For those of you not lucky enough to be present at the JEFF the Brotherhood / Screaming Females show last night at New York City's Santos Party House, you not only missed a great show, but a startling revelation.
Midway through JEFF's headlining performance, Jake and Jamin Orrall requested the presence of a “Salvio” to come up on stage. Initially the audience took little notice; they had just finished playing “You've Got the Look” and the happy folks couldn't be bothered between sweaty high-fives and sips of their $6 PBRs. They sure took notice when he walked up on stage with a flute.
“We'd like to introduce our step-brother Salvio,” Jake started. “He's been asking us if he could join us on stage for the past 2 years, but since he lives in New York, it just never worked out. We figured it was time.”
The crowd looked stunned, but who were they to question their guitar god? Still, they didn't seem too sure about the flute.
“His last name is Gonzalez, but starting tonight he's an Orrall!” Jamin screamed out to the unsuspecting audience.
“This is our first show together,” Jake continued, “we're going to have him finish out this northeast run and see how it goes. But you're looking at the official third member of JEFF the Brotherhood!”
The crowd gave their reserved, but accepting applause.

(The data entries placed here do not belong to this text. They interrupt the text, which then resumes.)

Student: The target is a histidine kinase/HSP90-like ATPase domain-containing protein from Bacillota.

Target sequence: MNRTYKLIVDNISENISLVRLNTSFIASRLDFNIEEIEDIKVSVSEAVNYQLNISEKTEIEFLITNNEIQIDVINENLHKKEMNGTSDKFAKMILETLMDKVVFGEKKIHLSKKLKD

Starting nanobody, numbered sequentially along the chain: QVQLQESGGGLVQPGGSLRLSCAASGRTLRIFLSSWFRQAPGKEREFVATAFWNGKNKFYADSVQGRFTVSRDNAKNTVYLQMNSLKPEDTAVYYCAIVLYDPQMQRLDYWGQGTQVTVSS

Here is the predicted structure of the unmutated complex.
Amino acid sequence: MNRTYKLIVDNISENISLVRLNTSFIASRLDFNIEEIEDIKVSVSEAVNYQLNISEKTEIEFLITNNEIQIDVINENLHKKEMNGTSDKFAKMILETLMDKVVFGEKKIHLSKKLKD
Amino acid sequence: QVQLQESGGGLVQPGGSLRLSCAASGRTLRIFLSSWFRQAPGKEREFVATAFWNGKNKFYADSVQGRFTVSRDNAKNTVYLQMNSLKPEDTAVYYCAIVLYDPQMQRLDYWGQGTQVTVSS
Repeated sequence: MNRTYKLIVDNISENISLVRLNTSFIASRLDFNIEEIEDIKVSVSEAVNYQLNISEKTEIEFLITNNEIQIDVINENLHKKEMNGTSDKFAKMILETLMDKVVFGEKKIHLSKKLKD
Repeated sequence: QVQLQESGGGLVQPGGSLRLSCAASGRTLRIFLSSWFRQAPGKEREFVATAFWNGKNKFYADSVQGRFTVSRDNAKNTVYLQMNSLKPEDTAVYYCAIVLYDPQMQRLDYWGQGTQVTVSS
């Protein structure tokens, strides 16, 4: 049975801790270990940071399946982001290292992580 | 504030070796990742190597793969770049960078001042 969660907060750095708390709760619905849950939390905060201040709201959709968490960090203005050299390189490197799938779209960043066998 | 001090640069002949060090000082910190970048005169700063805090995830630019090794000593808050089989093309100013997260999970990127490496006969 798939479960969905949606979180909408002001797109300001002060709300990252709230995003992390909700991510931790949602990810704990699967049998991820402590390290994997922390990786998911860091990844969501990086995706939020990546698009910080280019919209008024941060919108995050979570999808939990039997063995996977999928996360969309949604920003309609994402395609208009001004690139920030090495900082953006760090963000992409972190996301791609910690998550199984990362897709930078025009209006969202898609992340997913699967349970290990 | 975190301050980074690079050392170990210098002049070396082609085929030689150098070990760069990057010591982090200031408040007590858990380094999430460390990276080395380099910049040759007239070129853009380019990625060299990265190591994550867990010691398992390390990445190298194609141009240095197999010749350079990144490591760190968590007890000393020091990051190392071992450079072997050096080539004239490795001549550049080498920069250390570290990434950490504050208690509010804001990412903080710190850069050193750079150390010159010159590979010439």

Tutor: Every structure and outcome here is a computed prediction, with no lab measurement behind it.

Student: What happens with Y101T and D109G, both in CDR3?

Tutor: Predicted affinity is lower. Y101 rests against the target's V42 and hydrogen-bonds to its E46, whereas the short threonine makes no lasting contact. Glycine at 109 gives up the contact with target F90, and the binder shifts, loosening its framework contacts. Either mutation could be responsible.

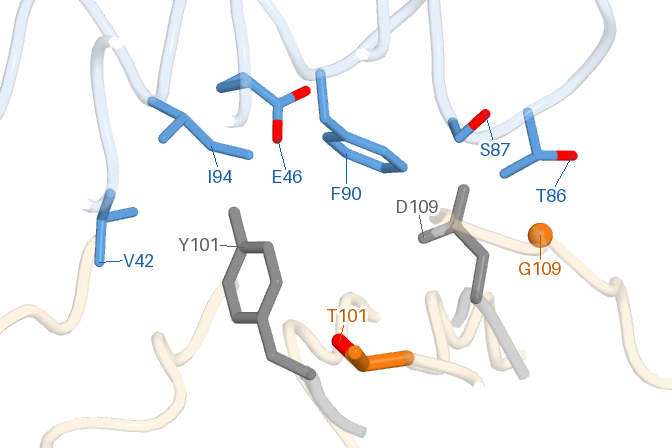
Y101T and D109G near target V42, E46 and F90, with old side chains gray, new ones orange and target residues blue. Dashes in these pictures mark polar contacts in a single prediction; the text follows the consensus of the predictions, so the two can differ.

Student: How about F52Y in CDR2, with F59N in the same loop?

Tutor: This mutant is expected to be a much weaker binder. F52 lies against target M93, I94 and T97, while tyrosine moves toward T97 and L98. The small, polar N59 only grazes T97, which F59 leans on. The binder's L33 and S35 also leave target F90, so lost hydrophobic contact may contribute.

“We figure we've been rocking this Jethro Tull gimmick for a while,” Jamin chimed in, pointing to his kick drum. “Might as well make it more legit with a flute player, right?”
When the crowd seemed less than enthusiastic, Jamin pressed them again: “RIGHT?!”
The audience screamed in approval as Gonzalez kicked off “Bone Jam” and never looked back.
For those of you in Philly, get ready to witness the new three-pronged attack of JEFF the Brotherhood firsthand tonight before they return to New York for a Brooklyn show this Saturday.